Charles Aznavour passes away

Charles Aznavour passes away

French singer and songwriter Charles Aznavour has died at 94 on Sunday night at his home in Alpilles, French media has reported, citing his spokesman.

Aznavour, who was born Shahnour Varinag Aznavourian in Paris to Armenian parents, sold more than 100m records in 80 countries. With around 1,400 songs to his name – 1,300 he wrote himself – he was sometimes described as the French answer to Frank Sinatra for his stirring, melancholic style.
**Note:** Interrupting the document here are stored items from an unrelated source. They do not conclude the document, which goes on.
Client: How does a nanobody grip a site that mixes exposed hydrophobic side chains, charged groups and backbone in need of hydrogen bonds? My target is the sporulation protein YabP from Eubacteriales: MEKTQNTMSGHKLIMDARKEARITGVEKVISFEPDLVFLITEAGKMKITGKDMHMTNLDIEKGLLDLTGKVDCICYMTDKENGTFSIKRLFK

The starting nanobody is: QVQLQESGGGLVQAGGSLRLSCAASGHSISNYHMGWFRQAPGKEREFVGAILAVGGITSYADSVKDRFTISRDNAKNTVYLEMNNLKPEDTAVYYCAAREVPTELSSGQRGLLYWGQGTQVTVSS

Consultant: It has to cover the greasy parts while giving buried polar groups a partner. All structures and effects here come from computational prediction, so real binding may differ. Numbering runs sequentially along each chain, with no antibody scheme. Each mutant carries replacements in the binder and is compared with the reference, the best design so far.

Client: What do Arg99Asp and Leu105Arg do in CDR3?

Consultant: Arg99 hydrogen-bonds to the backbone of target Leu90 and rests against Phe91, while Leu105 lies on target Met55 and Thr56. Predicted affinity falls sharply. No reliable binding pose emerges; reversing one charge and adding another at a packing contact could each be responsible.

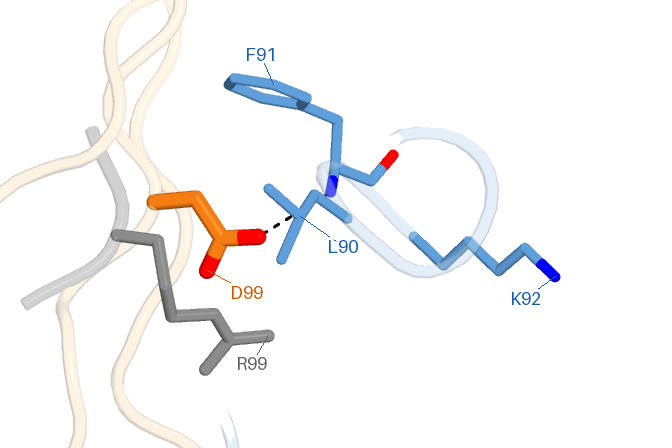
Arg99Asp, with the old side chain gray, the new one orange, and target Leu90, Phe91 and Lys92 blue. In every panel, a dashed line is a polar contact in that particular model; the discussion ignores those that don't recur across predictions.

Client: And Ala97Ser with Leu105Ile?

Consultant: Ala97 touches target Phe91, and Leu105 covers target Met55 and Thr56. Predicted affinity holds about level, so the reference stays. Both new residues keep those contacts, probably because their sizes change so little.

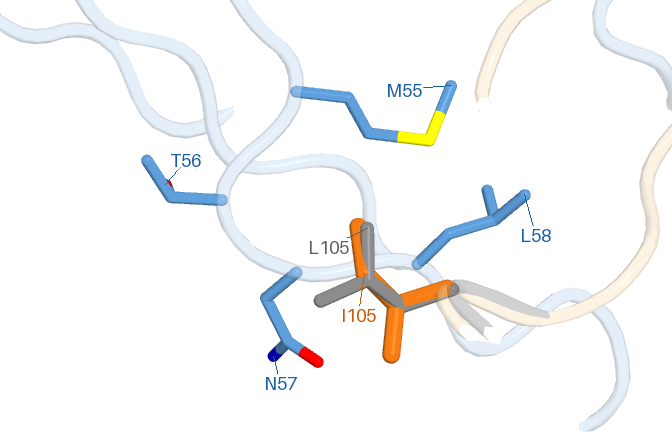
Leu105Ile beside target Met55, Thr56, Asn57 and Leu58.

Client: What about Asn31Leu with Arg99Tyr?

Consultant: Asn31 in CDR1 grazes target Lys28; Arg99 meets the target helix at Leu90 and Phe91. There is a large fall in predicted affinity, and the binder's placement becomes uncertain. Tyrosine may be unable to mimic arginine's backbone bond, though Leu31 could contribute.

He left school at nine years old to become a child actor, and went on to have a successful parallel acting career, most notably appearing in Francois Truffaut’s new wave classic Tirez Sur la Pianiste, Claude Chabrol’s Les Fantômes du Chapelier, and the 1979 Oscar-winning film adaptation of Gunter Grass’s The Tin Drum.

His singing career was forged in occupied Paris during the second world war, singing in cabaret performances as his parents secretly worked with the resistance, hiding Jews, communists and others in their apartment.

He is perhaps best known for She, a 1974 romantic ballad in which Aznavour confronts the equal joy and strife in a relationship, nevertheless declaring “the meaning of my life is she”. It spent four weeks at No 1 in the UK singles chart, and was also recorded in French, German, Italian and Spanish. The song got a second lease of life when it was covered by Elvis Costello for the soundtrack to the 1999 film Notting Hill, reaching No 19 in the UK, the Guardian reported.

In 2009 he was appointed ambassador of Armenia to Switzerland and he also became Armenia's delegate to the United Nations in Geneva. In 2017 Aznavour was awarded his own star on the Hollywood Walk of Fame.